* [What you are asked to do]
In the records below, begin at the line containing "Designer: Binder Arg27" and end at the line containing "A model of the"; quote every line in that span exactly, including both boundary lines, and no others.

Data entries
+++++

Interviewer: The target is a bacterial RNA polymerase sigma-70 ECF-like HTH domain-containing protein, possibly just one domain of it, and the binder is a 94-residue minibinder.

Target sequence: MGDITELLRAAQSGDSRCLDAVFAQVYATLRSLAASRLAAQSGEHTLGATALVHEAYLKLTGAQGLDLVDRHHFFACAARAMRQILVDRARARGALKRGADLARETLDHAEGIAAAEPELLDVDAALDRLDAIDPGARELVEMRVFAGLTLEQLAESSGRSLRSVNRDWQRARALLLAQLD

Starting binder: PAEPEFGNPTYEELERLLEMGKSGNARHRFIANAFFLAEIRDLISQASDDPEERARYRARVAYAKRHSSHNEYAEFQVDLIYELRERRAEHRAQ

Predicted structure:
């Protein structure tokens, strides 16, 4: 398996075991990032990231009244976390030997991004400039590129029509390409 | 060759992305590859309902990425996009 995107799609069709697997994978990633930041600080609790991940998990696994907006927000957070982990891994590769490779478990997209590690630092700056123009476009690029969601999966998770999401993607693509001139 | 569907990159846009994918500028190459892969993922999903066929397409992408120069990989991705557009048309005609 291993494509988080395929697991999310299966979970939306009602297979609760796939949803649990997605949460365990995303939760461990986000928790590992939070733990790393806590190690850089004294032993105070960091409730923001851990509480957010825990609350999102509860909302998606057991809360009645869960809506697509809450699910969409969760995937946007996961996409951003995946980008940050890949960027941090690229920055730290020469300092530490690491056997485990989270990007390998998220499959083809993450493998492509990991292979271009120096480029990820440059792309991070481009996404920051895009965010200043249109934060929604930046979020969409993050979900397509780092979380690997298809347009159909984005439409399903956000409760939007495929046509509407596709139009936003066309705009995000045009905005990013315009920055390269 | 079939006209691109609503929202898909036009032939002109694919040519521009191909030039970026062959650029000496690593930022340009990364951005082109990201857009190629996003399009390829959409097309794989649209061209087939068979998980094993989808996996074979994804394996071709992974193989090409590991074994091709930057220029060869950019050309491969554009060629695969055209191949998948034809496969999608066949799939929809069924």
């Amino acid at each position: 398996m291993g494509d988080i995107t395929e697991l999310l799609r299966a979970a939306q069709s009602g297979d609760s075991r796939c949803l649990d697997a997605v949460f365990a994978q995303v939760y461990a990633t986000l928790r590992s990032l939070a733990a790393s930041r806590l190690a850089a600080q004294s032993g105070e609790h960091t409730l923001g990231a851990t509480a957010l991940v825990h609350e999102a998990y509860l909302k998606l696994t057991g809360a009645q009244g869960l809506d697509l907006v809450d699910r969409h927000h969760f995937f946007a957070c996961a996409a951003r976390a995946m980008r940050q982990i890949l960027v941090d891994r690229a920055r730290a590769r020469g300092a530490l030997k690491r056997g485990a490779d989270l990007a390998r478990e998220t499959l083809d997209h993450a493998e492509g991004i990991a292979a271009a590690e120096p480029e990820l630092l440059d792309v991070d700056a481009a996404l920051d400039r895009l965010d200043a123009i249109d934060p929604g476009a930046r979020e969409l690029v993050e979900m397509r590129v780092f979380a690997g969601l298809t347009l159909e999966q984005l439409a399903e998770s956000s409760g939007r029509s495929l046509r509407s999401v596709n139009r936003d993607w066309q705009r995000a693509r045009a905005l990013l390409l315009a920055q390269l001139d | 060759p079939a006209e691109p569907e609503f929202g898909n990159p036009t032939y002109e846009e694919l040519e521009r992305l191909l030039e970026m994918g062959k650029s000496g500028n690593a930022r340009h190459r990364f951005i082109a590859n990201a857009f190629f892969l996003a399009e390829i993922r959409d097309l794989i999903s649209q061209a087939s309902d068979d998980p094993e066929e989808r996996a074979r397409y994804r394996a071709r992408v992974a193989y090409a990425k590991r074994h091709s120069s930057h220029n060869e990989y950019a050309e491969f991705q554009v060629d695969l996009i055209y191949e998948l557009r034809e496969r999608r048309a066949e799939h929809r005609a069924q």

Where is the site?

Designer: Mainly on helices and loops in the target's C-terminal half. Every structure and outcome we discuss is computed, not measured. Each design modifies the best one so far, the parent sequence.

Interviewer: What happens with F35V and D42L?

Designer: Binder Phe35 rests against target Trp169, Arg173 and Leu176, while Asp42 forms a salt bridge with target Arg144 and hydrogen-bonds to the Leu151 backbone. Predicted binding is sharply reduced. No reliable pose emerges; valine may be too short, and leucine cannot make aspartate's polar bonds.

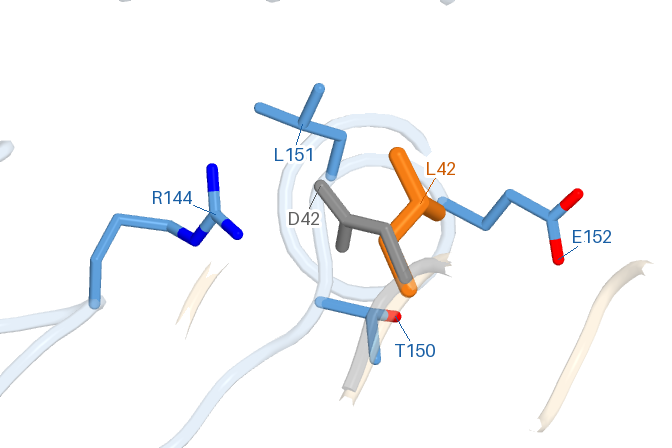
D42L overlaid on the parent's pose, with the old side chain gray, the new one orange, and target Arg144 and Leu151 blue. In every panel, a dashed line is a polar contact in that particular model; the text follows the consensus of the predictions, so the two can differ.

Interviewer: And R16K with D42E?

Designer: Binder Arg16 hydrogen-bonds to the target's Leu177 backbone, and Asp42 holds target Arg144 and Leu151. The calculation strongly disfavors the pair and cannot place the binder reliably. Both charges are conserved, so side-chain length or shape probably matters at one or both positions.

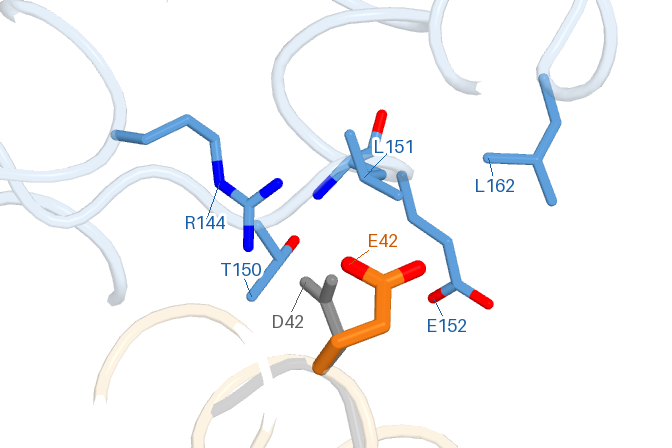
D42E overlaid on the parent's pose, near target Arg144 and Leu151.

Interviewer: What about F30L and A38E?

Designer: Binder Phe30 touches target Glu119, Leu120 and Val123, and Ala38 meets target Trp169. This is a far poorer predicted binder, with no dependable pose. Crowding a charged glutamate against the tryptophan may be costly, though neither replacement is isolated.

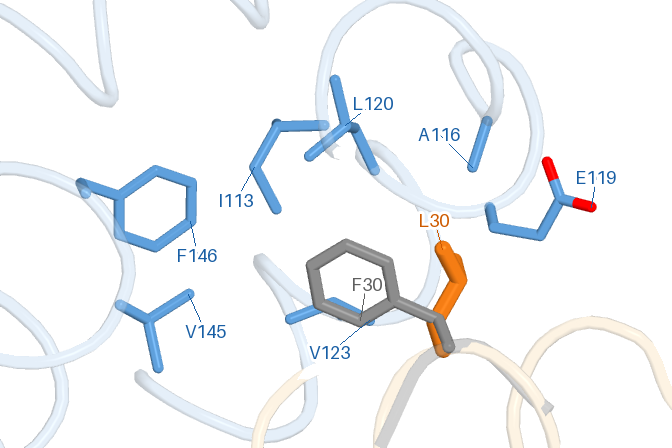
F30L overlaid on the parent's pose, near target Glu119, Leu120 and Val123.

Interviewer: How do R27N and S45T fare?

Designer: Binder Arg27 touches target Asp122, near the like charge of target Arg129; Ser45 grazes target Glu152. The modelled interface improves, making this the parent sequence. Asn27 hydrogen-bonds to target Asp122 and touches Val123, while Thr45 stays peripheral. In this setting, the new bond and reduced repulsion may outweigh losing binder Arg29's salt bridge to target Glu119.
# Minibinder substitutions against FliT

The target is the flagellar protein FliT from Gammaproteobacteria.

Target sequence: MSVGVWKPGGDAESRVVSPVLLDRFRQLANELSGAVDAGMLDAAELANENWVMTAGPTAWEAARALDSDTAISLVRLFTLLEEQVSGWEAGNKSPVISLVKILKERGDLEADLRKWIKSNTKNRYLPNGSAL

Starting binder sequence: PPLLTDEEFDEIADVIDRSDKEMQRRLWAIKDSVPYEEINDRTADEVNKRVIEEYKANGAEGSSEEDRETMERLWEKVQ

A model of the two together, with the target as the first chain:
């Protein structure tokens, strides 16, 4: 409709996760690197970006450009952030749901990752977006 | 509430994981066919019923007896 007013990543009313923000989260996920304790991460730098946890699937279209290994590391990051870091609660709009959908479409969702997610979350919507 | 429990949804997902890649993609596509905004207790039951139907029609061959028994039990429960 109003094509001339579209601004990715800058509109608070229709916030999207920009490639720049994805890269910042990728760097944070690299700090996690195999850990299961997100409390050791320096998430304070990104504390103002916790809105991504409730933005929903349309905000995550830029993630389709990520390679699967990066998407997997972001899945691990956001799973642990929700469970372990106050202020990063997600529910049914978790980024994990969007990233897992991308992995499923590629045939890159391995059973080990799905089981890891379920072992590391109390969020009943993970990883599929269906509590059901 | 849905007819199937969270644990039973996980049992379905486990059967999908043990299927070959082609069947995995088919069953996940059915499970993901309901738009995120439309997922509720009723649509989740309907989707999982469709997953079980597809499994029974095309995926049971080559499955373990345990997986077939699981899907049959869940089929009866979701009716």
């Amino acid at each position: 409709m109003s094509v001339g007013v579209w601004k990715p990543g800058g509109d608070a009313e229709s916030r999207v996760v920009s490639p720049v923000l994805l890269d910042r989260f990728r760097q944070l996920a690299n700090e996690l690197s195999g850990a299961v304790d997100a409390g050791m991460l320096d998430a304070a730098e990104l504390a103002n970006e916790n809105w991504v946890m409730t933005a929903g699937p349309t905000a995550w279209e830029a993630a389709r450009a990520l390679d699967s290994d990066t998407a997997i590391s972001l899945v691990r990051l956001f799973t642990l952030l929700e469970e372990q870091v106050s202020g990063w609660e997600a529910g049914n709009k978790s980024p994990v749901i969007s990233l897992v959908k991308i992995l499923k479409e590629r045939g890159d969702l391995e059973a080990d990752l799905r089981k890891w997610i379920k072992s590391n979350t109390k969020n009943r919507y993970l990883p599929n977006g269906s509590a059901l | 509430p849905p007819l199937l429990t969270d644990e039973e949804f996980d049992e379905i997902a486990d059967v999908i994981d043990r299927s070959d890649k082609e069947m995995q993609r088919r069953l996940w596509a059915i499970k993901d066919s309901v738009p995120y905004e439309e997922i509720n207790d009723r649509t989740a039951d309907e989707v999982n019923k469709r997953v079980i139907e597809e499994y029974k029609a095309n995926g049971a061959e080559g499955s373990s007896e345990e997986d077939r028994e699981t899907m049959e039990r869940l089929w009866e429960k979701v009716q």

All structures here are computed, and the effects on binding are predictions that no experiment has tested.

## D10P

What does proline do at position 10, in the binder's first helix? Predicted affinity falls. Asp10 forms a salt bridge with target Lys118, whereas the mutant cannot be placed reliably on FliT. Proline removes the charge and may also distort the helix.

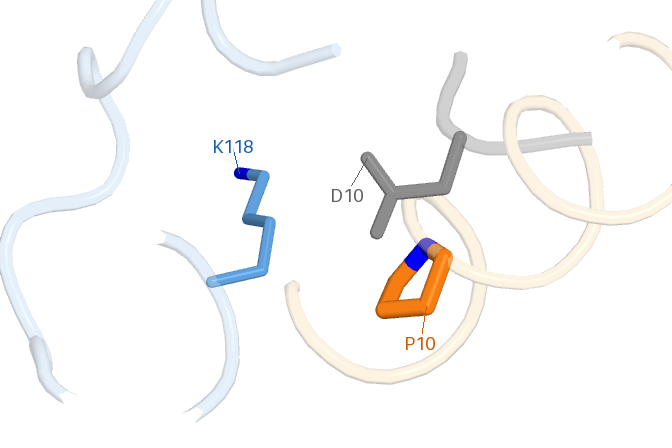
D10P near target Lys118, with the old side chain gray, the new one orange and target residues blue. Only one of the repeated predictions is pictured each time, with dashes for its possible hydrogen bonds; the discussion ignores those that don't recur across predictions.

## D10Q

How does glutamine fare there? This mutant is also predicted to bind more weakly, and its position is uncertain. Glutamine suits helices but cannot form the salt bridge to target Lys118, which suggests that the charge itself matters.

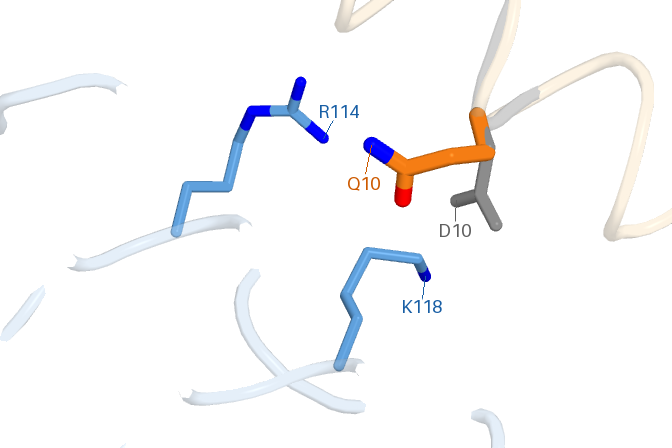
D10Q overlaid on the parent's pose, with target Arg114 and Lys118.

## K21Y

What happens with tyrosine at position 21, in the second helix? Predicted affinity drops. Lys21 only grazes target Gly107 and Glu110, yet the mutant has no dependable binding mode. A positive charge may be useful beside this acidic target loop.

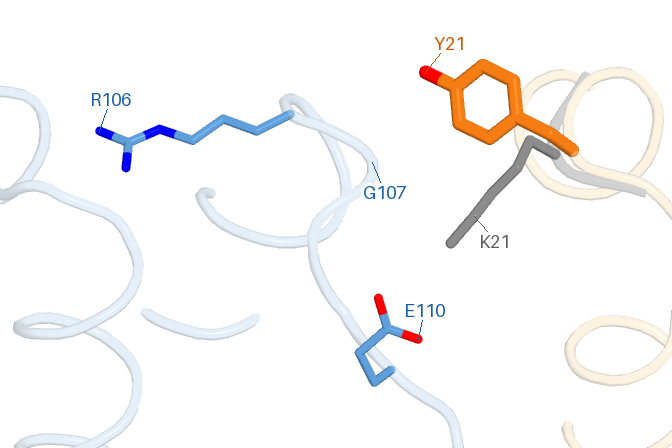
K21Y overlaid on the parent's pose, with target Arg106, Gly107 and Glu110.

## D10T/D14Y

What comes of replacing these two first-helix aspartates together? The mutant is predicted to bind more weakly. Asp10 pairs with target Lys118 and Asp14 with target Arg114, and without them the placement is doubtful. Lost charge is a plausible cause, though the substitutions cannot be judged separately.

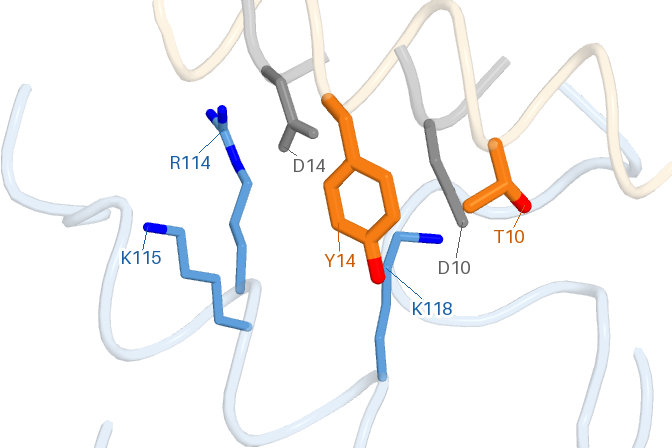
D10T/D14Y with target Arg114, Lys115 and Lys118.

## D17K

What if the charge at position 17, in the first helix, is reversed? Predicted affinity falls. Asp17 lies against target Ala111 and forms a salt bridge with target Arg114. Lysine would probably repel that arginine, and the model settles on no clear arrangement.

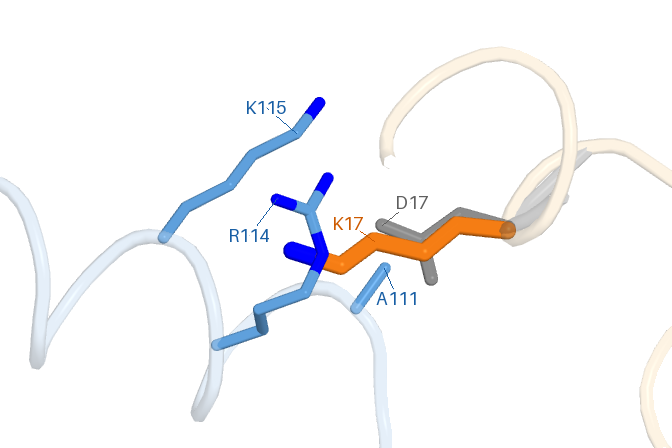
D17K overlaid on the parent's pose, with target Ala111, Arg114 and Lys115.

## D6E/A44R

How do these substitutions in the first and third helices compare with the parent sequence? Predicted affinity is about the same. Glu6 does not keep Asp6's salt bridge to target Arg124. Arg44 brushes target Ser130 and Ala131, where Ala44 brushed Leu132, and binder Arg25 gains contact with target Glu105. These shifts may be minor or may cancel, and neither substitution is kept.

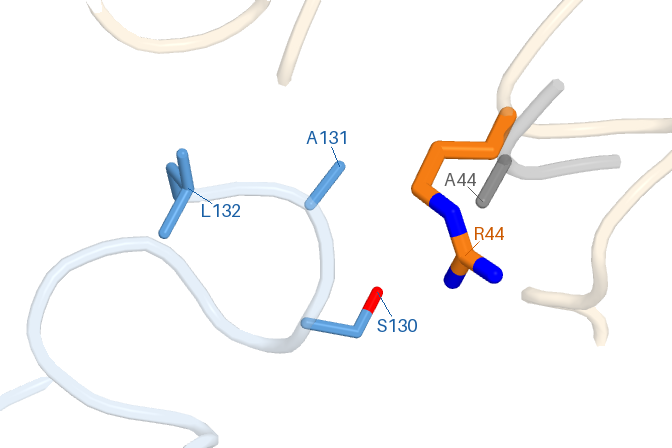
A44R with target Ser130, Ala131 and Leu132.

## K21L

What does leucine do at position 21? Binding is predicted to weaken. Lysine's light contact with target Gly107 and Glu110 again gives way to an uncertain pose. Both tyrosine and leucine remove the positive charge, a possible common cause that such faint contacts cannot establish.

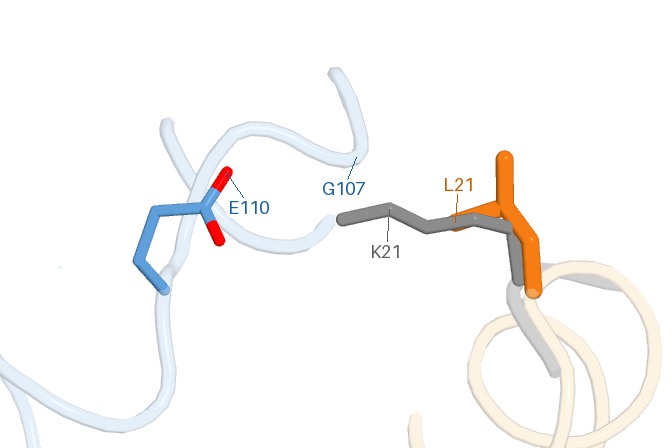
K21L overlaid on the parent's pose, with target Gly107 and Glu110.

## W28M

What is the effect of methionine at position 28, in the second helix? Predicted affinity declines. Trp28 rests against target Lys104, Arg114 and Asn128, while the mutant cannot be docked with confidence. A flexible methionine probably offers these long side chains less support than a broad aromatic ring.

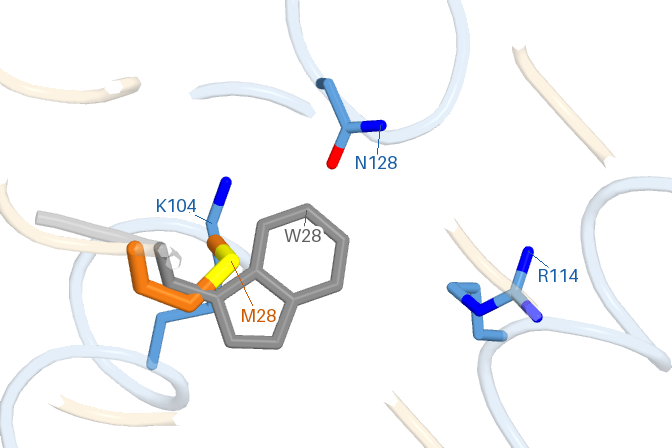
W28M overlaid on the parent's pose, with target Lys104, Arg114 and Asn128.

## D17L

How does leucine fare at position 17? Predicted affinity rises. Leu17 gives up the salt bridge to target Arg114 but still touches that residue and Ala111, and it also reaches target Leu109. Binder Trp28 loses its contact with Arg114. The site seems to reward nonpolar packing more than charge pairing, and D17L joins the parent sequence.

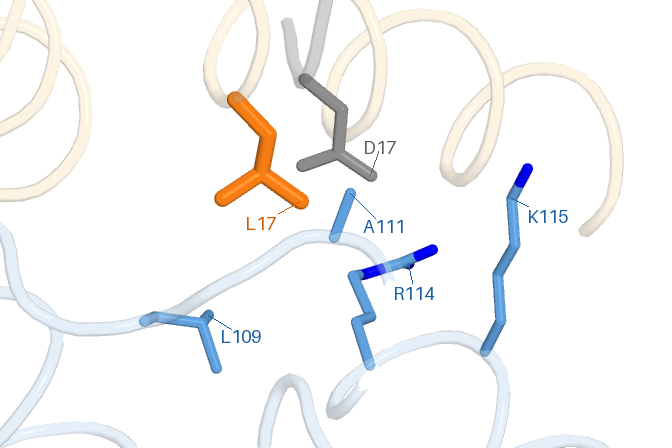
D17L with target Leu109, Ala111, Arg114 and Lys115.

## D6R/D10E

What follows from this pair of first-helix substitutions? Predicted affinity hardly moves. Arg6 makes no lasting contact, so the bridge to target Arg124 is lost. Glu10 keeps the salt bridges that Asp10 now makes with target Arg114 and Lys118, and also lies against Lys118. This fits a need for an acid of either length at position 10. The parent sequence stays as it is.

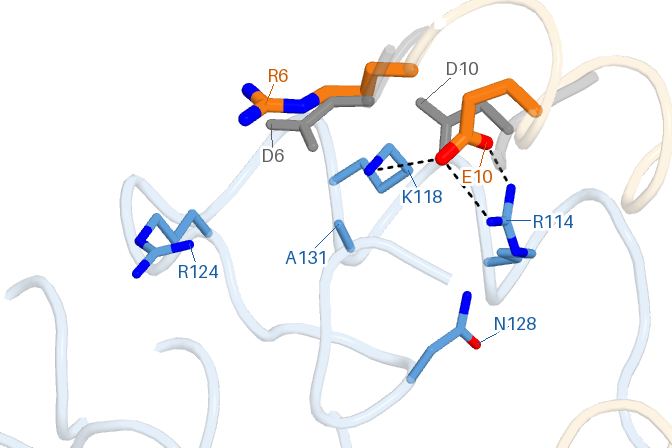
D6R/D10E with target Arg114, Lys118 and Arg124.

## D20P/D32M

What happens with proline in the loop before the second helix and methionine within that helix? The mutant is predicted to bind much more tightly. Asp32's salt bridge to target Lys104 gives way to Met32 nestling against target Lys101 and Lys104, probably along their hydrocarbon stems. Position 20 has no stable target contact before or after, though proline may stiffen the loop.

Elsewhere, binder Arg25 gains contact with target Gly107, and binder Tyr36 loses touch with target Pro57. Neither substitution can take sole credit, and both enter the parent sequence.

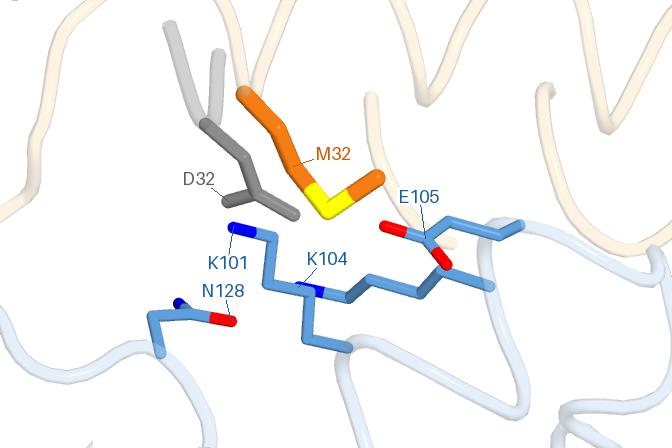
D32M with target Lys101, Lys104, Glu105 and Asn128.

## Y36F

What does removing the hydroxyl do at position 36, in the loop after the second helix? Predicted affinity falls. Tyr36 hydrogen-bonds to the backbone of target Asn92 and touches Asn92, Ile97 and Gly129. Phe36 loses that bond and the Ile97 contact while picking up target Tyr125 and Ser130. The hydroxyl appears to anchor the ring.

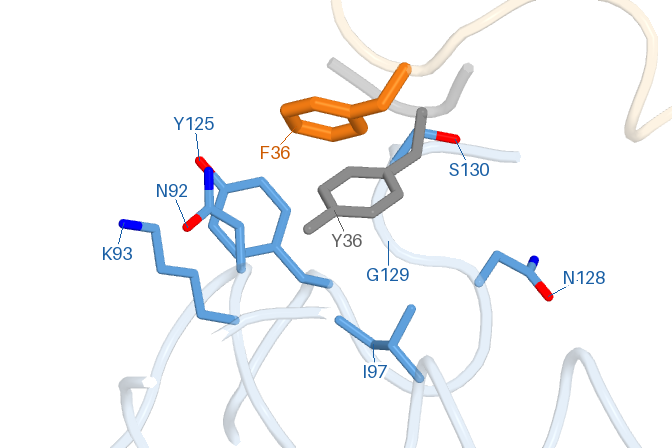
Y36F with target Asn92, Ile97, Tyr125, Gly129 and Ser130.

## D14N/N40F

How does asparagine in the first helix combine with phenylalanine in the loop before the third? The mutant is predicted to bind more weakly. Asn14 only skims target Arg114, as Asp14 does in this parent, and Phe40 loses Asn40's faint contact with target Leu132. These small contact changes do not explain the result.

+++++

* [The answer]
Designer: Binder Arg27 touches target Asp122, near the like charge of target Arg129; Ser45 grazes target Glu152. The modelled interface improves, making this the parent sequence. Asn27 hydrogen-bonds to target Asp122 and touches Val123, while Thr45 stays peripheral. In this setting, the new bond and reduced repulsion may outweigh losing binder Arg29's salt bridge to target Glu119.
# Minibinder substitutions against FliT

The target is the flagellar protein FliT from Gammaproteobacteria.

Target sequence: MSVGVWKPGGDAESRVVSPVLLDRFRQLANELSGAVDAGMLDAAELANENWVMTAGPTAWEAARALDSDTAISLVRLFTLLEEQVSGWEAGNKSPVISLVKILKERGDLEADLRKWIKSNTKNRYLPNGSAL

Starting binder sequence: PPLLTDEEFDEIADVIDRSDKEMQRRLWAIKDSVPYEEINDRTADEVNKRVIEEYKANGAEGSSEEDRETMERLWEKVQ

A model of the two together, with the target as the first chain:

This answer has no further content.